You currently have members from 5 different countries. Is IBL limited to these 5 countries already participating?
No, we anticipate bringing in people from many other countries.
WHY STUDY JUST ONE BEHAVIOR? AREN’T YOU CONCERNED THAT YOUR RESULTS WON’T GENERALIZE?
Large scale collaborations are more likely to succeed when focused on one common goal (e.g. the human genome, the Higgs boson). In our case, having multiple behaviors would diffuse the group’s efforts and would not allow us to fully benefit from standardizing the task, the recordings tools and the theoretical analysis.
We settled on decision making because making decisions is one of the core functions of the brain, which recruits a large fraction of the nervous system and which is remarkably adaptive. Moreover, there is a large theoretical background on decision making, including models that successfully fit data from humans, primates and rodents.
WHY STUDY MICE?
Mice have become a powerful genetic model system for neuroscience, and allow a wide range of experimental manipulations that are currently out of reach in most mammals (e.g. wide field calcium imaging, optogenetics), including rats. Moreover, their brains are small enough to allow relatively dense sampling of activity throughout the entire brain with Neuropixel probes.
YOUR TASK INVOLVES VISUAL CUES. DON’T YOU KNOW THAT MICE ARE NOT VISUAL ANIMALS?
Mice can see just fine.

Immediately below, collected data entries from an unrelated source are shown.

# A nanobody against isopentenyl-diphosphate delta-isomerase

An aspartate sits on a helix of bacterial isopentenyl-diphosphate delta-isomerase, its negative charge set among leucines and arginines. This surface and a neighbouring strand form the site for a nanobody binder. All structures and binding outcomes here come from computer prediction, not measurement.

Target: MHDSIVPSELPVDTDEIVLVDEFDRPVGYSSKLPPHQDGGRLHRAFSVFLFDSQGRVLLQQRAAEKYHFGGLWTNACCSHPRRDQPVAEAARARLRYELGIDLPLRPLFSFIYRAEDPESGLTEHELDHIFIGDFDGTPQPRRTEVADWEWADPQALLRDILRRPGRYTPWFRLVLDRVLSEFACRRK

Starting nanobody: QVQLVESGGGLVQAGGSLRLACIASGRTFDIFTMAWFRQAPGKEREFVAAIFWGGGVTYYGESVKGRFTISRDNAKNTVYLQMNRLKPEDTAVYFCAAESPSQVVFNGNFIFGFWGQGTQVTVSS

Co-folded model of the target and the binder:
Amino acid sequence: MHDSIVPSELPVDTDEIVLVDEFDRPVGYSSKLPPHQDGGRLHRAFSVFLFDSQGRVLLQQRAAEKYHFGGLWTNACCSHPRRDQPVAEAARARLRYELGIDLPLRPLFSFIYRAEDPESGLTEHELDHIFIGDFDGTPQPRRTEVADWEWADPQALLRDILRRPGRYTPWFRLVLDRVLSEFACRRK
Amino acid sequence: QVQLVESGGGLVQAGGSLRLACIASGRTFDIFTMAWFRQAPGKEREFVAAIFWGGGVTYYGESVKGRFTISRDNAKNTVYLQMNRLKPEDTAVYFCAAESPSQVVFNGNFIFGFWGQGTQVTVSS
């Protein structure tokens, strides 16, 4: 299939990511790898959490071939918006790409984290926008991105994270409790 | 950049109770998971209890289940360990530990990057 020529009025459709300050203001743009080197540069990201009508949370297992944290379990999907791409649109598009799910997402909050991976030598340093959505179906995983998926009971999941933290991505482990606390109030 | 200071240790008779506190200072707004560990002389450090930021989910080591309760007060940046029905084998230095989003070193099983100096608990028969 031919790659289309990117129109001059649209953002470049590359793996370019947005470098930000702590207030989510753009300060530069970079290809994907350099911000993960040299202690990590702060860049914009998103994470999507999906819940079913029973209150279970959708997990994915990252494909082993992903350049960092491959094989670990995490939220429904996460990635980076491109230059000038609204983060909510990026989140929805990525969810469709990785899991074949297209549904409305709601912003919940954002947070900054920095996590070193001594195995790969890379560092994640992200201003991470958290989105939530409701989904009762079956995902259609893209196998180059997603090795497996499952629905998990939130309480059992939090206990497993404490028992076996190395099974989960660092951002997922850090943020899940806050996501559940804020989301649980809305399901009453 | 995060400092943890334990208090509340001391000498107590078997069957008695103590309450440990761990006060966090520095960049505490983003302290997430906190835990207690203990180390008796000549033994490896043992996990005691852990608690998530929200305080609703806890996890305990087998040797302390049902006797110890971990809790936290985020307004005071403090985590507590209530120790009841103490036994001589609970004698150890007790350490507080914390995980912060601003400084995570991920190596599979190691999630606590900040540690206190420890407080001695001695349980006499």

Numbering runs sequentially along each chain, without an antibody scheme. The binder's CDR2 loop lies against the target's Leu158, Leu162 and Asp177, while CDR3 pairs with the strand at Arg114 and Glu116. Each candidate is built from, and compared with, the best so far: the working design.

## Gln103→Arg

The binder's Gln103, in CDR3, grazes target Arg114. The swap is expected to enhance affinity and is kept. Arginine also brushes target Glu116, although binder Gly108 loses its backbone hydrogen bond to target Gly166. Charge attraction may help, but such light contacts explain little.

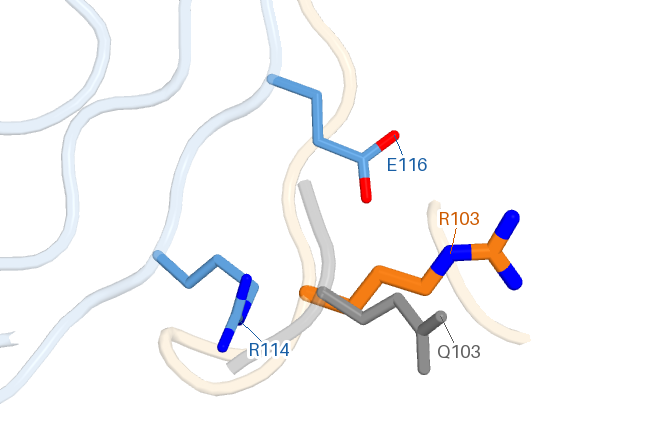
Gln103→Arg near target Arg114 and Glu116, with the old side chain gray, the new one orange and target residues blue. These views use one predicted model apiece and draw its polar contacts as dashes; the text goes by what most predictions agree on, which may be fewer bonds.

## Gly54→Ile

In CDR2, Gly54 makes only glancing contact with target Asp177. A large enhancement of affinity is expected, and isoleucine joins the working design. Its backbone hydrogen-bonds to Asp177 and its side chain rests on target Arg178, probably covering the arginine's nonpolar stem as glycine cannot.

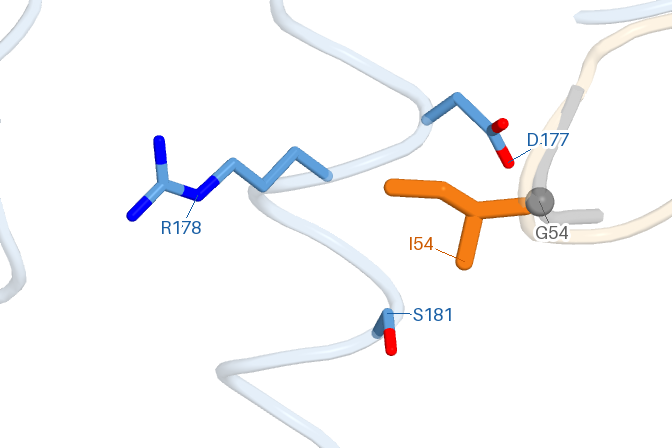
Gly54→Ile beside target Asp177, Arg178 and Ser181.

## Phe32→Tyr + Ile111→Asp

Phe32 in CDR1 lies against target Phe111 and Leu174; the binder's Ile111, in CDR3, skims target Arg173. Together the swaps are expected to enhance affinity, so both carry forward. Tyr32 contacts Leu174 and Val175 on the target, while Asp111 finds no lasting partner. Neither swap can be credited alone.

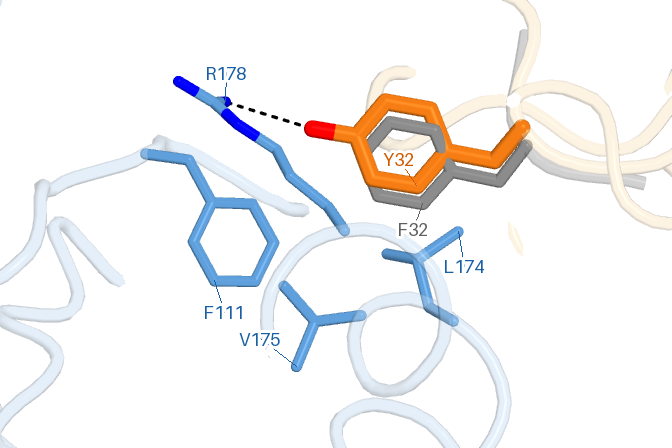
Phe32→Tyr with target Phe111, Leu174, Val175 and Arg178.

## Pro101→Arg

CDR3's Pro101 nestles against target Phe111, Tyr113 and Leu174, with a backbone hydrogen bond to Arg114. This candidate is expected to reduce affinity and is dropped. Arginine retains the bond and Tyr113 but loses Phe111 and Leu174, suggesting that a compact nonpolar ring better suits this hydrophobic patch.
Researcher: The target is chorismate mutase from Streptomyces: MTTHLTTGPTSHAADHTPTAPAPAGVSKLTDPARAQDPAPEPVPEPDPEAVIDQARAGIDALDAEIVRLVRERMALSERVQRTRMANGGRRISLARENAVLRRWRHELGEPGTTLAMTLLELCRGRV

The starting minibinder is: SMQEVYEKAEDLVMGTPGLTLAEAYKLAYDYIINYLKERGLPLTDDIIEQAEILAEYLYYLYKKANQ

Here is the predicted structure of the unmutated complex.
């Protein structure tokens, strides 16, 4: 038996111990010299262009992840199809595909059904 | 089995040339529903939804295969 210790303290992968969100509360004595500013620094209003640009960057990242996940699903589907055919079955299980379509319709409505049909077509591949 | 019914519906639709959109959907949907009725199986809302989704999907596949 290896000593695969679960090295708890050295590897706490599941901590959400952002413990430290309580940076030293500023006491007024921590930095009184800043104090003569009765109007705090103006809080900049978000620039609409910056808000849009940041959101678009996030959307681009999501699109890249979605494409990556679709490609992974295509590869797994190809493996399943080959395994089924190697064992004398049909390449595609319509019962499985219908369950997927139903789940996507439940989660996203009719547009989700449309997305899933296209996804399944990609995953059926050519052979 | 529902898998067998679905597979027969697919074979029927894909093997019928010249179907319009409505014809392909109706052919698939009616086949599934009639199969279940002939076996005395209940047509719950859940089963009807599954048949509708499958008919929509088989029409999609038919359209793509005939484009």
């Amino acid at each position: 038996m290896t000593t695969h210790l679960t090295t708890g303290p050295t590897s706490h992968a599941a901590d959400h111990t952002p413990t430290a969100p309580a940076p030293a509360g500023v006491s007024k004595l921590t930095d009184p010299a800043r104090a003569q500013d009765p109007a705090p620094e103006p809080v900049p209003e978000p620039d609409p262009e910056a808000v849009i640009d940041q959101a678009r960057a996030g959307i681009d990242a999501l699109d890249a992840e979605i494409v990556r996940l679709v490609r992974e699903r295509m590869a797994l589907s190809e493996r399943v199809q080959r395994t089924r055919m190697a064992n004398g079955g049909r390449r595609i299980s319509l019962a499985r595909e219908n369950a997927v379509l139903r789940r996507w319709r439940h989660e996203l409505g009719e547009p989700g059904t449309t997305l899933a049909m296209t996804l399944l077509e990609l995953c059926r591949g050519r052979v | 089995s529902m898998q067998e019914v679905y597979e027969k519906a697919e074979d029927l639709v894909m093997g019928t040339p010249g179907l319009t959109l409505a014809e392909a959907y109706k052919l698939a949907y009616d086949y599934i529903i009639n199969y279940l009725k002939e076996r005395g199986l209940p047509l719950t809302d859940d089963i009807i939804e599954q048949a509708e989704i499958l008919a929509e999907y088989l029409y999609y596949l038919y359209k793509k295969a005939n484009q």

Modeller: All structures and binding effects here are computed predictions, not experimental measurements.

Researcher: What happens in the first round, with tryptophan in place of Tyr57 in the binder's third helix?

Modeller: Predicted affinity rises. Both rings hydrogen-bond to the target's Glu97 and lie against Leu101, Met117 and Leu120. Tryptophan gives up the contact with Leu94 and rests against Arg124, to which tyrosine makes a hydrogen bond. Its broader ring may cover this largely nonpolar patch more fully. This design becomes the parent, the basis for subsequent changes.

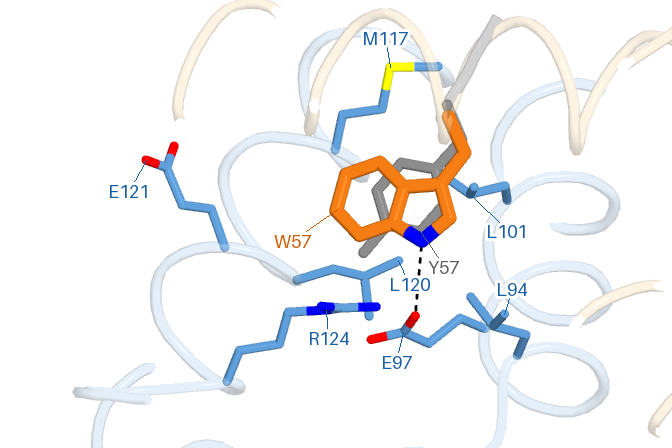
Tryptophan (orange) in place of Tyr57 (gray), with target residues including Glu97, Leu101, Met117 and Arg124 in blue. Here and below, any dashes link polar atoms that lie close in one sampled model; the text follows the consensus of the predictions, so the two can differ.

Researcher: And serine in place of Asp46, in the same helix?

Although they lack a fovea, their vision is perfectly sufficient to let them perform our task. The human visual system is highly specialized compared to non-primates, but our goal is not to study vision per se but to study the neural basis of decision making. Any sensory stimulus would work for this purpose and using a visual stimulus has the further advantage that much is already known about how the mouse brain encodes stimuli of the type we will use in our experiment.
AREN’T MICE HARD TO TRAIN, WITH BEHAVIOUR THAT’S HARD TO REPRODUCE?
Several of the labs within IBL have already succeeded at training mice on discrimination tasks with performance comparable to what is typically observed in human or primate experiments: that is, stable, steep psychometric curves with low (<10%) lapse rates. There is no question however that replicating these results across 10 different labs on the same task will represents an unprecedented achievement in this field.